Jesús venció al mundo de lo trivial. Vivir durante treinta años en una aldehuela, en medio de gentes vulgares, trabajando en una humilde banca de carpintero para mantener a una madre viuda y la familia, no es cosa tan difícil si no se tienen otras aspiraciones. Pero si se siente en lo más hondo del corazón el llamado del Dios vivo, y si se sabe que se posee precisamente aquello que el mundo necesita, sin poder salir de en medio de esa mezquindad ni dejar de hacer ese trabajo trivial durante el noventa por ciento de los años de la vida, para dedicar el restante diez por ciento a la obra que se desea, y se vive así dichosamente – ¿no es eso, acaso, el vivir victorioso?
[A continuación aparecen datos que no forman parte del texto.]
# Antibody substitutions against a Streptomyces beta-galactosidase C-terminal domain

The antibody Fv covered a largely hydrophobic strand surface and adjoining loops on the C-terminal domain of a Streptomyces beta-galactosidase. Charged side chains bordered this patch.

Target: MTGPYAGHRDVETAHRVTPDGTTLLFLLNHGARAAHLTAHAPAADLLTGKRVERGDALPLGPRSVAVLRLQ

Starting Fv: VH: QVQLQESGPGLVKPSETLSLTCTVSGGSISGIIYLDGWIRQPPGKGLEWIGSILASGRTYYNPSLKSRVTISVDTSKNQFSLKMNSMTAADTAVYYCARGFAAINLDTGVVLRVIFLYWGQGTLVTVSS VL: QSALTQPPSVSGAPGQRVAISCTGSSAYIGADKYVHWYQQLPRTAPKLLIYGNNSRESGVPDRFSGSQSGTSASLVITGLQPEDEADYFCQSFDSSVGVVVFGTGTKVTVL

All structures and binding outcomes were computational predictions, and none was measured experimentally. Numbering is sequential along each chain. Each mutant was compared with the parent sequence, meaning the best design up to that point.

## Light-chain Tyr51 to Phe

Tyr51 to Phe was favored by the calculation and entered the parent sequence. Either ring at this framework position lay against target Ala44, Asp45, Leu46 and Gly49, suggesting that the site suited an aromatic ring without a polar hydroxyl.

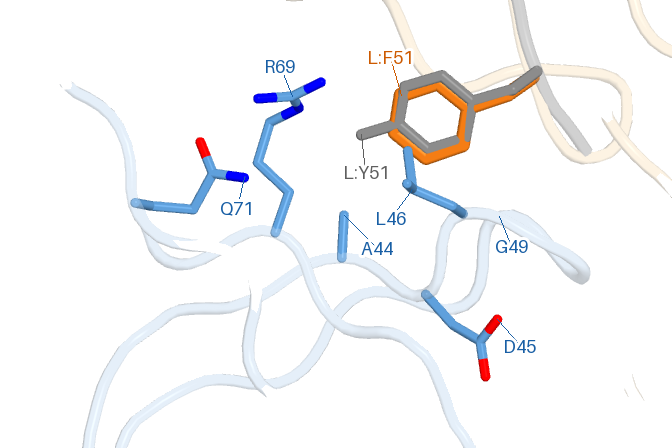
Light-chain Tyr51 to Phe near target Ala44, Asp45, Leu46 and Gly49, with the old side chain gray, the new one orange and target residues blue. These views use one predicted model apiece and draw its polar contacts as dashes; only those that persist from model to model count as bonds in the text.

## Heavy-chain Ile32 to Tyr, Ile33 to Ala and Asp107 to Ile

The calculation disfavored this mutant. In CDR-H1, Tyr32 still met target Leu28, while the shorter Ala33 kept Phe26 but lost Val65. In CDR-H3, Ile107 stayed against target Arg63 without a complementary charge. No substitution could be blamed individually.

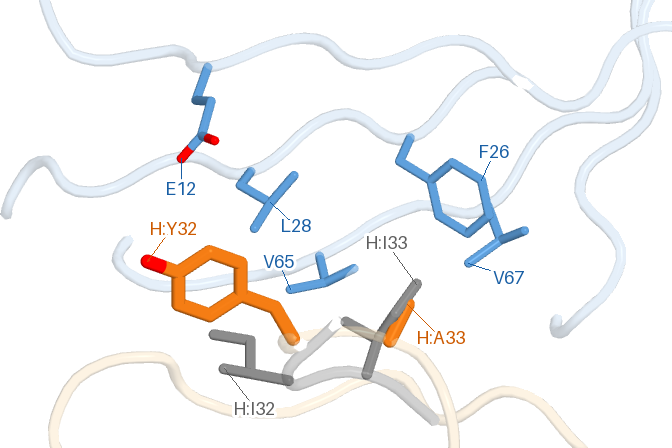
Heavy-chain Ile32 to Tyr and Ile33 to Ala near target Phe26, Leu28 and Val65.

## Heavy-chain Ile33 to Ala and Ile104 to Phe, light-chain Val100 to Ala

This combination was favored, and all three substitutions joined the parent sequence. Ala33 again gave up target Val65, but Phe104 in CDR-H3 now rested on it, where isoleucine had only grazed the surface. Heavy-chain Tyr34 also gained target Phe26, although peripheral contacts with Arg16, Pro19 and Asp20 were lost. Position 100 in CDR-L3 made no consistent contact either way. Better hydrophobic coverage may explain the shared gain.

Un autor francés ha escrito: «¿Sabéis qué es lo que hace al hombre la más desgraciada de las criaturas? Es el tener un pie en lo finito y el otro pie en lo infinito, pues así se siente despedazado entre dos mundos». Pero Jesús tenía un pie en medio de la vulgar vida de Nazaret y el otro pie en las necesidades del mundo. Dos mundos en tremendo conflicto, ¿y no iba él a sentirse despedazado entre ambos? ¿No creéis que era desdichado? Pues no lo era, porque él logró hacer uno solo de aquellos dos mundos.
Él trasladó lo infinito a lo finito, y lo finito lo trasladó a lo infinito. Haciendo un arado estaba trabajando por la renovación del mundo, de manera que ese arado lo haría lo mejor posible para que fuese digno del Redentor del mundo. Alguien ha dicho: «Si haces una cosa pequeña como si fuera de suma importancia, Dios te permitirá algún día hacer una gran cosa como si sólo se tratara de una cosa pequeña». Así, de día en día, en aquella vulgar Nazaret, Jesús fue tejiendo con sin igual paciencia la túnica sin costuras que habría de lucir ante el mundo.
Se le preguntó a una joven de los Balcanes si no se aburría de estar tejiendo puntadas tan pequeñas en la tela que bordaba. «¡Oh, no! Este es mi traje de bodas», replicó alegremente. Aquellas puntadas ya no eran triviales, porque tenían relación con algo muy grande.